▸ **Extracted entries**:

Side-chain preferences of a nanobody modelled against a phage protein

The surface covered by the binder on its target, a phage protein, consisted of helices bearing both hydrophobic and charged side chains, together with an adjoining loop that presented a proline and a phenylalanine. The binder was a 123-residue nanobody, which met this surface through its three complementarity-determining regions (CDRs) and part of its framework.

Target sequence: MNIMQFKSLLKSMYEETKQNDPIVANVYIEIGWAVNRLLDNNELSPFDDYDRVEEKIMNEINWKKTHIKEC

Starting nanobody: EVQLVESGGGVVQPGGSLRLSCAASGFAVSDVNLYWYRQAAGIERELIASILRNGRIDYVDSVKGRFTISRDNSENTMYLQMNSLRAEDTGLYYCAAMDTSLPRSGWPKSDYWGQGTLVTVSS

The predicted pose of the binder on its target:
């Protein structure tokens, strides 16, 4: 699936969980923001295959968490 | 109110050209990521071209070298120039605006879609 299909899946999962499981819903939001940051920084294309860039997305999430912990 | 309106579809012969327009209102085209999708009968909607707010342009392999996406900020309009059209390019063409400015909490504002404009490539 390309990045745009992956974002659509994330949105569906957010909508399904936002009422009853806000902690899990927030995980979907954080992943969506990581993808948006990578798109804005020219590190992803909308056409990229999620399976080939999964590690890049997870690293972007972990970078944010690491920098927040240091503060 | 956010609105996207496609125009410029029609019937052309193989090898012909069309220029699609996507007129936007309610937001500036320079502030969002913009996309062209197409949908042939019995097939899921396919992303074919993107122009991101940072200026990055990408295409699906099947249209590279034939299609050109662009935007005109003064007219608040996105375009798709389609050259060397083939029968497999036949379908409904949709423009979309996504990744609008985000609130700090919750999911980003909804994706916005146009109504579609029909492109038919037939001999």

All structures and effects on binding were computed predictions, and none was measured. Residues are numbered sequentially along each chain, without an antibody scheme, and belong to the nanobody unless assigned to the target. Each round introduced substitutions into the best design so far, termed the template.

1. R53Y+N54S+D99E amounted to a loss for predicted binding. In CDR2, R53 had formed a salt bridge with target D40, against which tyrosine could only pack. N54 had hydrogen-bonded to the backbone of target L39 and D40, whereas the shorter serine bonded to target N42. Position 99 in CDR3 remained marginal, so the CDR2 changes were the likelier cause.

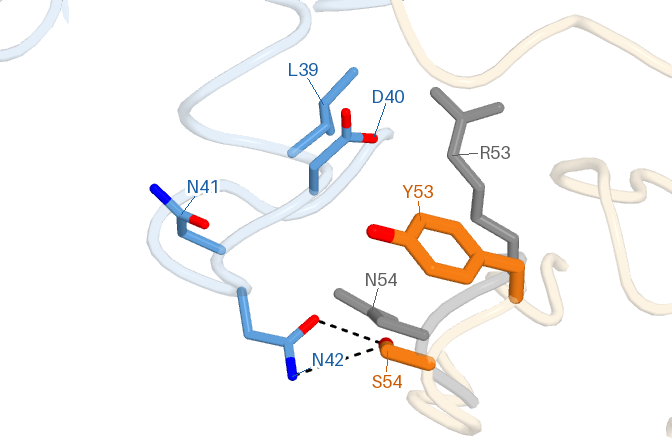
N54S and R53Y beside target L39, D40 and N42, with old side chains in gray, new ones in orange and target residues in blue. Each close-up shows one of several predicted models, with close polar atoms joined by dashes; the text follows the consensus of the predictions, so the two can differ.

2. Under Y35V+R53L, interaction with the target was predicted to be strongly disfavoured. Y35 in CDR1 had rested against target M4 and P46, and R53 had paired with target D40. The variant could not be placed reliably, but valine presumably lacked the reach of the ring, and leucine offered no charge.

▸ **Instructions for the task**:
Exactly how many lines in the listing above contain the word "binder"? Only the number should be given.

▸ **Result for this task**:
2